### EXERCISE DATA:
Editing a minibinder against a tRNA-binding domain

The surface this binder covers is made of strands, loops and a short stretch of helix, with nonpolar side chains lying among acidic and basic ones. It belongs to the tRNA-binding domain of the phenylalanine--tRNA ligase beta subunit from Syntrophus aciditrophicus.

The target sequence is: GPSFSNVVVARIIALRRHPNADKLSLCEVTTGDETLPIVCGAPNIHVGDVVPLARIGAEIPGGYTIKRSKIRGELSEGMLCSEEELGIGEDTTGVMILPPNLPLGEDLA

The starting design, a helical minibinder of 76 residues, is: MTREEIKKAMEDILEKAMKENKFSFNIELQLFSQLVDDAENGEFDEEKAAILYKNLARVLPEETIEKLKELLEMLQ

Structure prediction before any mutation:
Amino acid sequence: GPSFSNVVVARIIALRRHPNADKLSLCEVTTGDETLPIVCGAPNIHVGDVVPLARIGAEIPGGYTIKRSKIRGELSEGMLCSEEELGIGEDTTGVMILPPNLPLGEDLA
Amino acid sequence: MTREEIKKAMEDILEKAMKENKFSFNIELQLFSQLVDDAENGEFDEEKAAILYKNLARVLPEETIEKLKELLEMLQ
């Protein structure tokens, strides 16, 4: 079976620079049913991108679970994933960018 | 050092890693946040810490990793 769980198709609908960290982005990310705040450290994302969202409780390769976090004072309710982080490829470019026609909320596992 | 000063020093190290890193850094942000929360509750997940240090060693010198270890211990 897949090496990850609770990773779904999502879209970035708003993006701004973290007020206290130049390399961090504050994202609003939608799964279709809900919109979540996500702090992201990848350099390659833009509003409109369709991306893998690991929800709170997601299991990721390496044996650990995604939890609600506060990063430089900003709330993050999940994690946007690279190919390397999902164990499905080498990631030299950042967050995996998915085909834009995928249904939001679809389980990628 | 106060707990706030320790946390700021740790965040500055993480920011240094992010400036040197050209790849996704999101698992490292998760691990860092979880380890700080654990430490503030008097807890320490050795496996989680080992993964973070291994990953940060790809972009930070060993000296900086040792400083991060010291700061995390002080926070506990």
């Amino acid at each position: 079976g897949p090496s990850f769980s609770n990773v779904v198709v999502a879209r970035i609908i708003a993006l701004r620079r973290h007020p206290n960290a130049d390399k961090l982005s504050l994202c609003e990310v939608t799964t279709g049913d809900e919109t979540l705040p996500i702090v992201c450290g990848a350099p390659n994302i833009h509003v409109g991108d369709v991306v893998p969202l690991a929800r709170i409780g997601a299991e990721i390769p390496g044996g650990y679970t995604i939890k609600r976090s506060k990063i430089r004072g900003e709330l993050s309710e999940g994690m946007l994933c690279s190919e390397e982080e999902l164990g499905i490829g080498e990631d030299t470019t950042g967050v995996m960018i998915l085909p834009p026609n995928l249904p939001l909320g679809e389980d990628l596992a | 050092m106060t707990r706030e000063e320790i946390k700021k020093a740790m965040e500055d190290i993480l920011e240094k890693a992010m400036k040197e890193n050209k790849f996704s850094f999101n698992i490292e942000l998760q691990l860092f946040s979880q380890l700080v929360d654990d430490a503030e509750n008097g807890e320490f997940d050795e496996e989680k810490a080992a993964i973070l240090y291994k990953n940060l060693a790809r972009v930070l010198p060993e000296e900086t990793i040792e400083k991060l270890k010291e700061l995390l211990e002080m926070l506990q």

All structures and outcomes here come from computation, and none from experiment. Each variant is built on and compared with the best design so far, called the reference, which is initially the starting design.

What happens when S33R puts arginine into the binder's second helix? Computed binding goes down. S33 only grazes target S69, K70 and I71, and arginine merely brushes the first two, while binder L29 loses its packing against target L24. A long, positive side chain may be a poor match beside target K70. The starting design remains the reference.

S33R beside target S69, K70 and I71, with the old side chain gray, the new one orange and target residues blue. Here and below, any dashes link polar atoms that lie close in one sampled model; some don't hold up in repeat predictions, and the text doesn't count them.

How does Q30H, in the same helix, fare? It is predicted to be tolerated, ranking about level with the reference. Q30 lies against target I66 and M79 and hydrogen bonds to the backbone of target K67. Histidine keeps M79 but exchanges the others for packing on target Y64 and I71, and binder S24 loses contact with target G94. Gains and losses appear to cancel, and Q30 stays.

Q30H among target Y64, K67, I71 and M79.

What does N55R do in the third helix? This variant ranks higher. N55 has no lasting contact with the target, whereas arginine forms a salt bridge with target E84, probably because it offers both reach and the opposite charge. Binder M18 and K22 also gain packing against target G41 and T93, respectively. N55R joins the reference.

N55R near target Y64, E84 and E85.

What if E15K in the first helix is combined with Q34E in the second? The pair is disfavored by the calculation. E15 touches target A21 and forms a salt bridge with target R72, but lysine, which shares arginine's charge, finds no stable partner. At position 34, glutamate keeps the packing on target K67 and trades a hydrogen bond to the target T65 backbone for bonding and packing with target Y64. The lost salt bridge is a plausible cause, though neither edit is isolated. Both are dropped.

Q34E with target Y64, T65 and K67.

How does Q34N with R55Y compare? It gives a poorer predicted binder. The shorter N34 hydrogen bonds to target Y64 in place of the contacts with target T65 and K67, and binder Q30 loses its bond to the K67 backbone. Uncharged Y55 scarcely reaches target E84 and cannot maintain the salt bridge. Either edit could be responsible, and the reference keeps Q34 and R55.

### THE PROBLEM:
Using the material above, transcribe exactly the lines from the line with "What does N55R" to the line with "N55R near target Y64, E84 and E85."; both count, and nothing else goes in.

### RESULT OF THIS EXERCISE:
What does N55R do in the third helix? This variant ranks higher. N55 has no lasting contact with the target, whereas arginine forms a salt bridge with target E84, probably because it offers both reach and the opposite charge. Binder M18 and K22 also gain packing against target G41 and T93, respectively. N55R joins the reference.

N55R near target Y64, E84 and E85.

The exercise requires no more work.